The US Food and Drug Administration (FDA) may need to revise its drug regulatory framework to allow it to better accommodate the approval process for medical gases, and is calling on members of industry and the general public to help it to determine what-if any-changes are necessary.
Medical gases, such as oxygen, nitrous oxide and nitrogen, are most often used alongside medical devices, and often in hospital settings. FDA has long regulated the enclosures for medical gases, but it has only recently been granted the authority to regulate the gases under the FDA Safety and Innovation Act (FDASIA) of 2012.
Section 576 of FDASIA permits anyone to request that FDA certify designated medical gases for "certain indications listed in the [FDASIA] statute," while the previous section, Section 575, gives FDA the authority to certify a medical gas a "designated medical gas," thereby bringing it under its jurisdiction.
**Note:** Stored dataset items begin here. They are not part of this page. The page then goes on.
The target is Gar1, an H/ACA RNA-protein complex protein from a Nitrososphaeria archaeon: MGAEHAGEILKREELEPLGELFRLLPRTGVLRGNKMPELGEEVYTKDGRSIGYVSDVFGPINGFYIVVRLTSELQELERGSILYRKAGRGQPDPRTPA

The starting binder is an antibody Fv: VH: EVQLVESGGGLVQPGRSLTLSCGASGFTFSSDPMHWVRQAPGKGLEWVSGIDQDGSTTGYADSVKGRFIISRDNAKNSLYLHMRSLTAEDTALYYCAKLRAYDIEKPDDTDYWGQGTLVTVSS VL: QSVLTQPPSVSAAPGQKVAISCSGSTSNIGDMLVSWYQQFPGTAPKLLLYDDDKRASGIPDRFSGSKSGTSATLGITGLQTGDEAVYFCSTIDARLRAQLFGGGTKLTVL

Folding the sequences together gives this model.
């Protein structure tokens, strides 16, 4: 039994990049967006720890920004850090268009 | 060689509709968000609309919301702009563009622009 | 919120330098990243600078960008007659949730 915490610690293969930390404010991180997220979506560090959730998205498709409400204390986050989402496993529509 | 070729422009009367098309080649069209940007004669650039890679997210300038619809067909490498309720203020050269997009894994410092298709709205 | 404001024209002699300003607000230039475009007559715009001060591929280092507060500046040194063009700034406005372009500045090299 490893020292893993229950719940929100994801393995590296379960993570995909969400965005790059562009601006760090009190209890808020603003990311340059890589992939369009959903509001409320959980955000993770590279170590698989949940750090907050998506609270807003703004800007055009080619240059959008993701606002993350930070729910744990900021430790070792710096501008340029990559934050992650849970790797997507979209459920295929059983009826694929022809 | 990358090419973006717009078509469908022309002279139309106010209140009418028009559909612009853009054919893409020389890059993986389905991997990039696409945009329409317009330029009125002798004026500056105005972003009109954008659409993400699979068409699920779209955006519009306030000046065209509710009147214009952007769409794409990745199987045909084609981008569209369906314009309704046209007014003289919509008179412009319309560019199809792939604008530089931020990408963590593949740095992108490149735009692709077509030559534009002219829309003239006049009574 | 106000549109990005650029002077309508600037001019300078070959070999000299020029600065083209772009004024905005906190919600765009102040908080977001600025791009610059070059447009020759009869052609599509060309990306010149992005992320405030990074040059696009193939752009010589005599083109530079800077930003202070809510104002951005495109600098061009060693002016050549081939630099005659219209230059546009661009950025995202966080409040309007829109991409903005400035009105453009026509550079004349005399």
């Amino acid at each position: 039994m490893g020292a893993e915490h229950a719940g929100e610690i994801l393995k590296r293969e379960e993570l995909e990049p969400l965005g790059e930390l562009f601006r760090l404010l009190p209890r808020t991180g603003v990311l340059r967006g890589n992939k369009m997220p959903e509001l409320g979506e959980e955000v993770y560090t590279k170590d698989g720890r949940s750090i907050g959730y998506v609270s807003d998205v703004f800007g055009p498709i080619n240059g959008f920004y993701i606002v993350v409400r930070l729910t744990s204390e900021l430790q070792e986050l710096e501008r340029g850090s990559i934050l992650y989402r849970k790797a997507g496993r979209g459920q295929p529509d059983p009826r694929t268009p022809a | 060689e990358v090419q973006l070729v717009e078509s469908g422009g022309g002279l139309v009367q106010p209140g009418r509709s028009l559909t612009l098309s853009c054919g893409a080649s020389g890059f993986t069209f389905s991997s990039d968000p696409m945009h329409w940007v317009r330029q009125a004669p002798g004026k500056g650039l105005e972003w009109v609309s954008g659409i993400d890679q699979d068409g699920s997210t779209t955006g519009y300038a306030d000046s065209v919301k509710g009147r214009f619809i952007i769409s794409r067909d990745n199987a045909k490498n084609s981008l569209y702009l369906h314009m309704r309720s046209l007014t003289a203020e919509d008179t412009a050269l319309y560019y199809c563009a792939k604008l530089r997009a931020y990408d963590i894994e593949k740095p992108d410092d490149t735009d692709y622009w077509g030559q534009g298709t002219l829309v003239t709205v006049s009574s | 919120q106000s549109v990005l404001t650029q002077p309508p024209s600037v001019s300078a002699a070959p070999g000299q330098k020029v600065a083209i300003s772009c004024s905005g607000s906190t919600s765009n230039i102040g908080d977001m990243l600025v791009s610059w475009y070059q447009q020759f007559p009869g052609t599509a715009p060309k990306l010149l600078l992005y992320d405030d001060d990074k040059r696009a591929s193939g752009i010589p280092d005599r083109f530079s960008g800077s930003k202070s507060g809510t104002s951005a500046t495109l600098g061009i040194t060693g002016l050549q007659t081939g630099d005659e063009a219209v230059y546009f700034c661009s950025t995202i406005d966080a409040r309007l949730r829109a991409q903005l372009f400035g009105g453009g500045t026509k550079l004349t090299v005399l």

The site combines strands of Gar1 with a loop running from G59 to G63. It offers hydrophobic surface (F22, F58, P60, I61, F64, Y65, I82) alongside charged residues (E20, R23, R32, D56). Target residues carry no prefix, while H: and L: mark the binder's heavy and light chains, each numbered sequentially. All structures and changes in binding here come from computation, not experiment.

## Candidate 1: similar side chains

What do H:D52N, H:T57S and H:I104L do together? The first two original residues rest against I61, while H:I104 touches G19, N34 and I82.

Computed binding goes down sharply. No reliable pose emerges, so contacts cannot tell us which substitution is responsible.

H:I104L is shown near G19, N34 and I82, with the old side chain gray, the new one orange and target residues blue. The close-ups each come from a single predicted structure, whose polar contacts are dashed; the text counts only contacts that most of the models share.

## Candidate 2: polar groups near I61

Another portion of the law allows FDA to consider whether changes to the regulatory framework are necessary to accommodate medical gases, which would be regulated under FDA's drug regulations.
"Section 1112(b) provides that if the Secretary determines that changes to the Federal drug regulations are necessary for medical gases, the Secretary shall issue final regulations revising the Federal drug regulations with respect to medical gases not later than 48 months after the enactment of FDASIA," FDA explained in a Federal Register posting.
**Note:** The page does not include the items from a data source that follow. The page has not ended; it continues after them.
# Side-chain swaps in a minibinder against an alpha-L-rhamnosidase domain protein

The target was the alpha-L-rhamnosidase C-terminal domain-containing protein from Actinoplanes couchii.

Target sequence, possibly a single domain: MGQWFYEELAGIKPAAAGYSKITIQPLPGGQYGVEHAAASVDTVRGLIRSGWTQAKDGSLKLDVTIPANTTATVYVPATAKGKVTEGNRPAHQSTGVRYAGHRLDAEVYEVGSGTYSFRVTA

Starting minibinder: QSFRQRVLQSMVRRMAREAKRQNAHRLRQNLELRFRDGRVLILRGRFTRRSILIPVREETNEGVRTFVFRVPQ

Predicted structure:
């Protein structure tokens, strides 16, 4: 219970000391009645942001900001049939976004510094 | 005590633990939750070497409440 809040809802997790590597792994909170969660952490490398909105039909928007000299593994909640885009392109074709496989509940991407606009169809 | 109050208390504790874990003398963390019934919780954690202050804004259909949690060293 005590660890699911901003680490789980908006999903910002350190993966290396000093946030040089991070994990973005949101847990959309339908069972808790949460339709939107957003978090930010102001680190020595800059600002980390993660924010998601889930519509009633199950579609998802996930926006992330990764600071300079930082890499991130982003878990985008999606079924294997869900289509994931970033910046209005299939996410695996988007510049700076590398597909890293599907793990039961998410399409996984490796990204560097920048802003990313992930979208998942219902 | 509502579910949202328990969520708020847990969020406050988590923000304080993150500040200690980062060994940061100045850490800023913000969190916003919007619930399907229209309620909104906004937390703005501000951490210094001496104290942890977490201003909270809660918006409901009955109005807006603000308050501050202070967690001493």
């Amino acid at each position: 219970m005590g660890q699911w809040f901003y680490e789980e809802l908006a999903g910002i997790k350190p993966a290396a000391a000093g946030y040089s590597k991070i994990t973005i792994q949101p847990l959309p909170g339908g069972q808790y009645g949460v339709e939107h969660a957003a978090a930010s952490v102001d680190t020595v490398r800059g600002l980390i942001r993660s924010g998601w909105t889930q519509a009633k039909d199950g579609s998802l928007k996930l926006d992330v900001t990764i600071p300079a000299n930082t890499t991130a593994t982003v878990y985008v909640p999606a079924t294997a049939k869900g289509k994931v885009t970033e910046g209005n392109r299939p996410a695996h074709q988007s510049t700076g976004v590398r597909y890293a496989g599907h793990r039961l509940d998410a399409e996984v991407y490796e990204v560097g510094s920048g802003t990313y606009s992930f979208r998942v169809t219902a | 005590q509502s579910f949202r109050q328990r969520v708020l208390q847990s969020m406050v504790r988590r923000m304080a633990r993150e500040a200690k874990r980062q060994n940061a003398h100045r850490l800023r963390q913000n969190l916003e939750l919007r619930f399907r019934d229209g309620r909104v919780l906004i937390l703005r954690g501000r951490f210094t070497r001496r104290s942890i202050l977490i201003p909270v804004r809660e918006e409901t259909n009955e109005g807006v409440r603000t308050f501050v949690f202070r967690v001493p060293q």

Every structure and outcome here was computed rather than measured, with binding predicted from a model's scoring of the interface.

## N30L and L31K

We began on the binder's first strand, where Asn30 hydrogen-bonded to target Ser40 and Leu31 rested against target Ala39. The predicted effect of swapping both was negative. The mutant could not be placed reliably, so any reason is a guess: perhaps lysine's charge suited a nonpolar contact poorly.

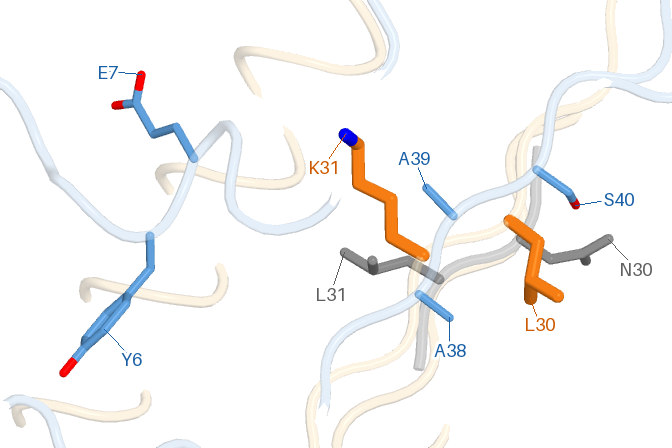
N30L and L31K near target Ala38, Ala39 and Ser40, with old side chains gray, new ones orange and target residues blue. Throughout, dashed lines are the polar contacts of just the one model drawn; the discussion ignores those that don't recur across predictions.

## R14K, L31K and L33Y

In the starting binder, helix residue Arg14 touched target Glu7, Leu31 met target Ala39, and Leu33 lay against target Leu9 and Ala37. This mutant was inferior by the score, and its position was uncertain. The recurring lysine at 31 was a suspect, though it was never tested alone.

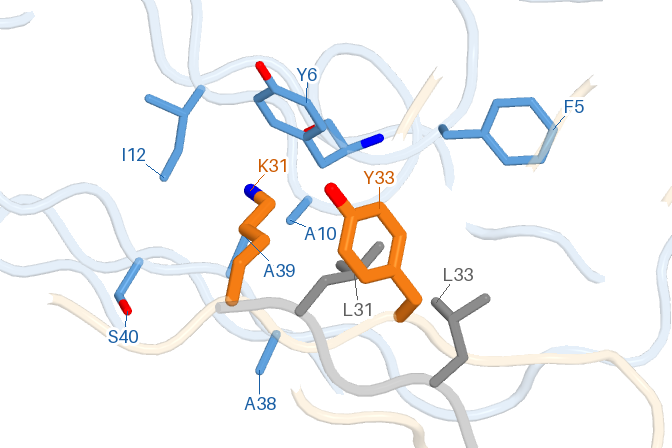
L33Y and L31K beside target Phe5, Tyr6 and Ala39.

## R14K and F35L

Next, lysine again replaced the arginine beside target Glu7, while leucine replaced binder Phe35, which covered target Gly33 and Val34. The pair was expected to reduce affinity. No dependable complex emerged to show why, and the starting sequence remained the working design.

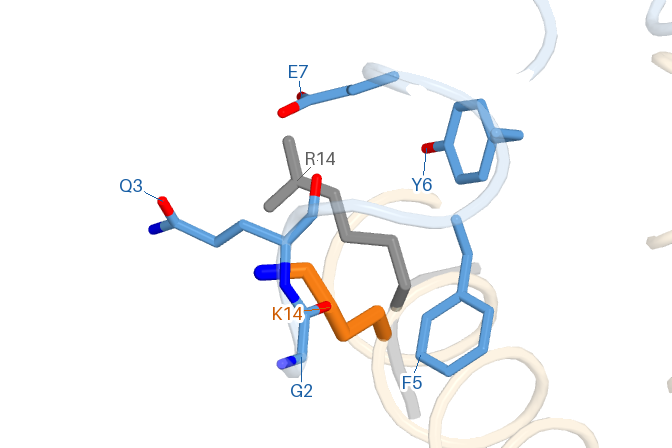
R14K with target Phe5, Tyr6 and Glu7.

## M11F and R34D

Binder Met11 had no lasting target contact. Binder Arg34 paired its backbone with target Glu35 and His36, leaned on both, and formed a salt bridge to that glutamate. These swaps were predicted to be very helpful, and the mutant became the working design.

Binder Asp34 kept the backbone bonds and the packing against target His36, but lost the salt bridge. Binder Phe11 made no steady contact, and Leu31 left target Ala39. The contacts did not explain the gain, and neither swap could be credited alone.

FDA said it is now collecting comments from industry and the general public regarding whether changes are needed to existing regulations. Those comments will form the basis of an eventual report to the House and Senate committees that regulate FDA on the necessity of changes, and the FDA commissioner would then be allowed to issue final regulation revising the federal drug regulations.
Guidance and Legislator's Criticism
In the meantime, FDASIA instructed FDA to issue a draft guidance document establishing the certification process by which certain medical gases can be brought to market, which it did in December 2012.
The draft guidance, and FDA's interpretations of the legislation therein, have attracted some considerable scrutiny from legislators in recent weeks. In late February 2013, several legislators wrote to the agency expressing concern that a line in the legislation had the potential to be taken out of context and incorrectly implemented.
The legislation states that regulations need to "take into account … any investigational new drug application or investigation new animal drug application for the same medical gas submitted in accordance with regulations" to ensure that they are not subject to "any period of exclusivity."
But those words-"take into account" in particular-don't actually say whether FDA needs to reject any application that impedes upon a period of exclusivity, or whether it just needs to acknowledge their existence.
FDA has not yet responded to the legislator's concerns, but they are likely to be repeated if or when FDA issues its report on medical gases to those same legislators later this year.